Source data

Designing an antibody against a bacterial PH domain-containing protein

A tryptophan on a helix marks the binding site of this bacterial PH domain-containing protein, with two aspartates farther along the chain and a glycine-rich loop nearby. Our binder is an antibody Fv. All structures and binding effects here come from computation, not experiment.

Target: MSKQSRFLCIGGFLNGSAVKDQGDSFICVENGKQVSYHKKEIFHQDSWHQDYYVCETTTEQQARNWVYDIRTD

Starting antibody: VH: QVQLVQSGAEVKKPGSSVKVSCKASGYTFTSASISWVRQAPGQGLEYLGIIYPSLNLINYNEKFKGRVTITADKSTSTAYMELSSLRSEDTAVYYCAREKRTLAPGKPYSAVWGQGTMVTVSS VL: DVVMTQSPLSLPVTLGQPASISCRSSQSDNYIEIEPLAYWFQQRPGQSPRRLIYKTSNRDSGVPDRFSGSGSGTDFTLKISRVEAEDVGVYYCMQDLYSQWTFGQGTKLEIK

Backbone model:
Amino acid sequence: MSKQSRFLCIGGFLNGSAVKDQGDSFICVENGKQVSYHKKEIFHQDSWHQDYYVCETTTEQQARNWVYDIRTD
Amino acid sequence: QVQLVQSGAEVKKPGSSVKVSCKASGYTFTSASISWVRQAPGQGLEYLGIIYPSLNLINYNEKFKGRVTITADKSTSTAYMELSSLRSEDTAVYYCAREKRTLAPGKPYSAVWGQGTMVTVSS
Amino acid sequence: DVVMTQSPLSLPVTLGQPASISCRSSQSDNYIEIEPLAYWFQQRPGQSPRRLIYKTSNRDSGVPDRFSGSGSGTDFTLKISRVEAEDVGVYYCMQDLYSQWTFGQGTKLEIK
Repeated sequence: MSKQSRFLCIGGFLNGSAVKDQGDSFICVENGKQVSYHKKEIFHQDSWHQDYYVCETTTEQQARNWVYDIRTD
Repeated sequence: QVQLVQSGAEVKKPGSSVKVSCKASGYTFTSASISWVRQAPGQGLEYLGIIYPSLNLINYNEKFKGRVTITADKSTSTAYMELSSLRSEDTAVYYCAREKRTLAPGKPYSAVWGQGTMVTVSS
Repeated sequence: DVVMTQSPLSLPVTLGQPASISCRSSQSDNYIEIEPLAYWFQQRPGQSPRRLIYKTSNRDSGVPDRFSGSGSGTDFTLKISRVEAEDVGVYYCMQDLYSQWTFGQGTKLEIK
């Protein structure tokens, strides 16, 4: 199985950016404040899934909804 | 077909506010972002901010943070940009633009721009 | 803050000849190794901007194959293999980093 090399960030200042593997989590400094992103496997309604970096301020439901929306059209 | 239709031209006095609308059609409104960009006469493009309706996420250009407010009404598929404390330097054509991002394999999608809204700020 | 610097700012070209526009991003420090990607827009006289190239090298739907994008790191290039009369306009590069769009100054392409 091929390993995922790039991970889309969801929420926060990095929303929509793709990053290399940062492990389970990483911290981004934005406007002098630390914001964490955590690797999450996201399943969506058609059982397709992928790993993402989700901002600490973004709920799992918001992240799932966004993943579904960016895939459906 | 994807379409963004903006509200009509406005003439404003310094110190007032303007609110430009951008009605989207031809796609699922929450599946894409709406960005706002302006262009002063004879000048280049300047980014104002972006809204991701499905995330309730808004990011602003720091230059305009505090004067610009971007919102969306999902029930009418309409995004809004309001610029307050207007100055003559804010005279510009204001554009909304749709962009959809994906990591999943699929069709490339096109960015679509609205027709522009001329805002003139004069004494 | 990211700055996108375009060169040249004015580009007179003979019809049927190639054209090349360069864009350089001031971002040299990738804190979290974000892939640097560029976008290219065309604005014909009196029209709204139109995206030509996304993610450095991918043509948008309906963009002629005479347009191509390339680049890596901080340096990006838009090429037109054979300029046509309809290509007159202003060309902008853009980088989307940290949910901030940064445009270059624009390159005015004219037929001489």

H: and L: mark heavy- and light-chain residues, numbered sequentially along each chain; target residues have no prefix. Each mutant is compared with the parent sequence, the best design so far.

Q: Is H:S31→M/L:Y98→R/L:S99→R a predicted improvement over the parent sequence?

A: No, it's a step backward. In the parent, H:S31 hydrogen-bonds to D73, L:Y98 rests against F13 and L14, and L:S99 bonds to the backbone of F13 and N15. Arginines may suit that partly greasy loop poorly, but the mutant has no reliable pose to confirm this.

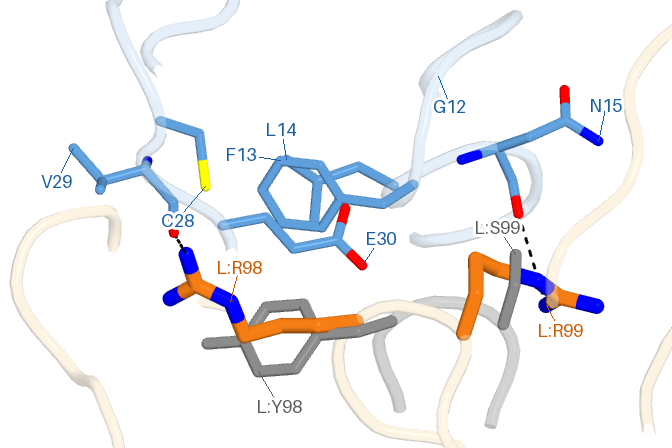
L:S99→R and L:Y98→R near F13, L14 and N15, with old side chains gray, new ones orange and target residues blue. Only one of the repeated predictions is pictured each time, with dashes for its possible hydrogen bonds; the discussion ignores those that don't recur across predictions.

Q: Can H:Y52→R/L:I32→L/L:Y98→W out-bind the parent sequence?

- [Task]
Show, from the entries above, every line that includes the string "MSKQSRFLCIGGFLNGSAVKDQGDSFICVENGKQVSYHKKEIFHQDSWHQDYYVCETTTEQQARNWVYDIRTD".

- [Answer section]
Target: MSKQSRFLCIGGFLNGSAVKDQGDSFICVENGKQVSYHKKEIFHQDSWHQDYYVCETTTEQQARNWVYDIRTD
Amino acid sequence: MSKQSRFLCIGGFLNGSAVKDQGDSFICVENGKQVSYHKKEIFHQDSWHQDYYVCETTTEQQARNWVYDIRTD
Repeated sequence: MSKQSRFLCIGGFLNGSAVKDQGDSFICVENGKQVSYHKKEIFHQDSWHQDYYVCETTTEQQARNWVYDIRTD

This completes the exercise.